Sia in Egitto che nelle zone più calde della Palestina l’albero può vivere per molti secoli o forse millenni se quello che ho davanti è davvero lo stesso dove si fermò Gesù. Il suo latice è stato fin dagli egizi per scopi medicinali. In particolare per curare la scrofolosi, una malattia infettiva che attacca i linfonodi e produce fistole epidermiche. Inoltre era usato come vermifugo, contro la dissenteria, per curare il mal d’orecchi e per favorire la cicatrizzazione delle ferite.

I frutti del sicomoro, come quelli del fico, sono in realtà delle infiorescenze raccolte in un involucro carnoso mentre i frutti veri sono quelle migliaia di semini (si chiamano acheni) che seguono all’impollinazione prodotta da alcuni imenotteri che si introducono nell’opercolo dell’infiorescenza.

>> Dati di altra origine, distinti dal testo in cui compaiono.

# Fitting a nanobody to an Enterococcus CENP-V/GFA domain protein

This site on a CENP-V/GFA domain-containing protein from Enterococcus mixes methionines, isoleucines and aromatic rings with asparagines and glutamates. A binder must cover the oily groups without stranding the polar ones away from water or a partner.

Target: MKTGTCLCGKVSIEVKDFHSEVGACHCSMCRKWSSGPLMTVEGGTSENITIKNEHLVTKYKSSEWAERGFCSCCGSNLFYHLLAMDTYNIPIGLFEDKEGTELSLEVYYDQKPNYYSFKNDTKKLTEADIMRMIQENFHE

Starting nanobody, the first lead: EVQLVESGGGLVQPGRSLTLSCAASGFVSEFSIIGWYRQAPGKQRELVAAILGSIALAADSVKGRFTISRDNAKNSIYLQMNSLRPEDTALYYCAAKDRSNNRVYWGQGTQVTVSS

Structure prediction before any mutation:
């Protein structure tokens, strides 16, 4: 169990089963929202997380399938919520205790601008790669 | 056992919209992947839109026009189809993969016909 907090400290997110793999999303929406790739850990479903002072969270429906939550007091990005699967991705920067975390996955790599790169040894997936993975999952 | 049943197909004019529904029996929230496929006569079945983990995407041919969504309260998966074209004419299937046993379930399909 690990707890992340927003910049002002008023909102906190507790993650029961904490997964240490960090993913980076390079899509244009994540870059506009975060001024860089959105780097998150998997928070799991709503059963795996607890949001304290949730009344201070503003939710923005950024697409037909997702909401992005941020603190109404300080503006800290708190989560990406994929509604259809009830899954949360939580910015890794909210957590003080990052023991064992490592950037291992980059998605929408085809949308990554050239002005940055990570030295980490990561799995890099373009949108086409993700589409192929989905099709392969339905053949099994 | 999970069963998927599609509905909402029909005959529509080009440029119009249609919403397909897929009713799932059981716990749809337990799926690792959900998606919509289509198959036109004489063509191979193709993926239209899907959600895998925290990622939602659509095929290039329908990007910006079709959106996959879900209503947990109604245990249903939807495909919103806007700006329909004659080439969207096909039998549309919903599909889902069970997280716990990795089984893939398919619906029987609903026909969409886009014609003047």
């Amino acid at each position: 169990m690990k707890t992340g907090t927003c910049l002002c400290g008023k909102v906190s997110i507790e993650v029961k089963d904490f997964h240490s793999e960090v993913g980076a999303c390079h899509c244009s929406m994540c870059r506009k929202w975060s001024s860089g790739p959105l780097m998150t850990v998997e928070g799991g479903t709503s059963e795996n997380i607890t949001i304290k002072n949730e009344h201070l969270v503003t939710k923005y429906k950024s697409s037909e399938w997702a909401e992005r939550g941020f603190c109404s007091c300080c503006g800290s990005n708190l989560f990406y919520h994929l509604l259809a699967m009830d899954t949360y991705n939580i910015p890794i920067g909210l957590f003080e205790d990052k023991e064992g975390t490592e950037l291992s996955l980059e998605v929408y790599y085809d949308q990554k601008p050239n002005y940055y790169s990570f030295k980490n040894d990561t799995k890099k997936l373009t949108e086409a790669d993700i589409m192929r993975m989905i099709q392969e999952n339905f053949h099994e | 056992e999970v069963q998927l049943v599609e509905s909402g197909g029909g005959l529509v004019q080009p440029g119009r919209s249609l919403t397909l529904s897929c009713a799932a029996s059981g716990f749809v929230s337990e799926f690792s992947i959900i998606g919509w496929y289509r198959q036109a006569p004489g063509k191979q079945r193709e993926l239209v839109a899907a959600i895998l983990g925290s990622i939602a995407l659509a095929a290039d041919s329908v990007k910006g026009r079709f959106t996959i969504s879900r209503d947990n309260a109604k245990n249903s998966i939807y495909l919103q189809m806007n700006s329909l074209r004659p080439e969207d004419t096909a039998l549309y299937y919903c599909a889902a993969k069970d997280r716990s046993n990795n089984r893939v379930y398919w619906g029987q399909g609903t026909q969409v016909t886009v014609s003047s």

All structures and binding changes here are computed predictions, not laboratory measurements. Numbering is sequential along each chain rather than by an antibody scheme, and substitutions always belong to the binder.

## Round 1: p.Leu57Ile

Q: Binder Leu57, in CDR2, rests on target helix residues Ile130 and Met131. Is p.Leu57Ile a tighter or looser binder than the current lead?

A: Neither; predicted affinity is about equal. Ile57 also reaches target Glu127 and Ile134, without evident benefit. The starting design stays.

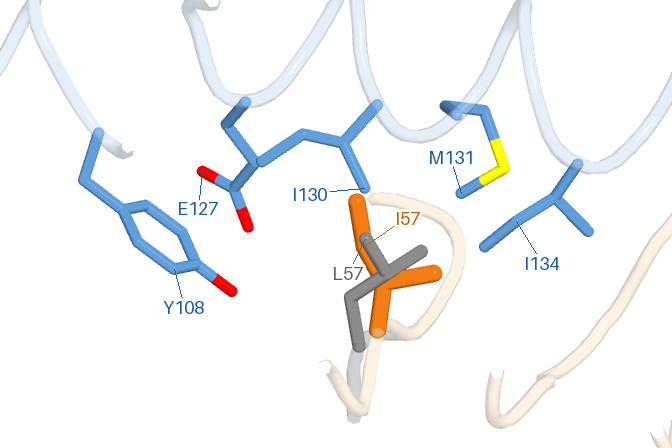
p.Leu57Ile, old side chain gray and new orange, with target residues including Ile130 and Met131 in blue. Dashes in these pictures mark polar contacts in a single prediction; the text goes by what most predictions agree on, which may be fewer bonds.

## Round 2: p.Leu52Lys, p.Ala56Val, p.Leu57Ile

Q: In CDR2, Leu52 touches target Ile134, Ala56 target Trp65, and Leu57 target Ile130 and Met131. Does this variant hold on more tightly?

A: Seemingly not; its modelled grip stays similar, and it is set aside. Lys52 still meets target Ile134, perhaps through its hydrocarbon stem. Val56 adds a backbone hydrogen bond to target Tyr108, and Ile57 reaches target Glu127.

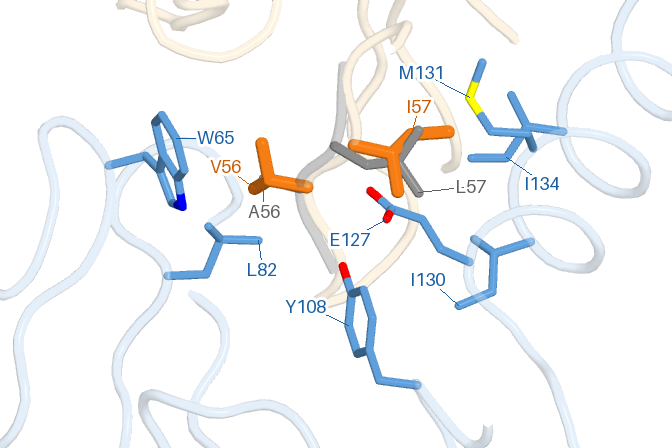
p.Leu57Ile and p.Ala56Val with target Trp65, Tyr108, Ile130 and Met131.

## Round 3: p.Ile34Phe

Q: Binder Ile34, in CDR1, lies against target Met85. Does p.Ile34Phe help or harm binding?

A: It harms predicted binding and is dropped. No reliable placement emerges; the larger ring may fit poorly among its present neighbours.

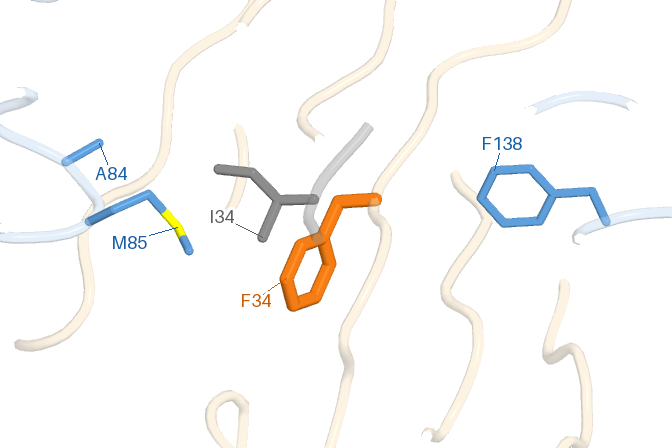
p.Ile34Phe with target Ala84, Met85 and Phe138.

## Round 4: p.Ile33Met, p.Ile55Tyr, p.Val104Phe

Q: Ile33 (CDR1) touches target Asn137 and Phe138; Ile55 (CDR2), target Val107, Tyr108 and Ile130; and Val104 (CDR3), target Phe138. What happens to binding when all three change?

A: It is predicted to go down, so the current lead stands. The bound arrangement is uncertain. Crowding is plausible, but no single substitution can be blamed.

I siconii possono essere mangiati freschi o cotti in marmellata o anche essiccati, ma perché siano mangiabili è necessario forarli con un ago per consentire l’emissione di etilene, un gas che ne facilita la maturazione. In passato questa foratura era addirittura un mestiere con un nome preciso, perché in passato questi frutti erano una risorsa preziosa.

La zona più ricca di piantagioni di sicomoro in Palestina era la Valle del Giordano e in particolare Tecoa,proprio il villaggio dal quale Israele sta seguitando a cacciare la popolazione per costruire altri insediamenti illegali.

I sicomori non hanno voce, e la luna di Gerico resta a guardare.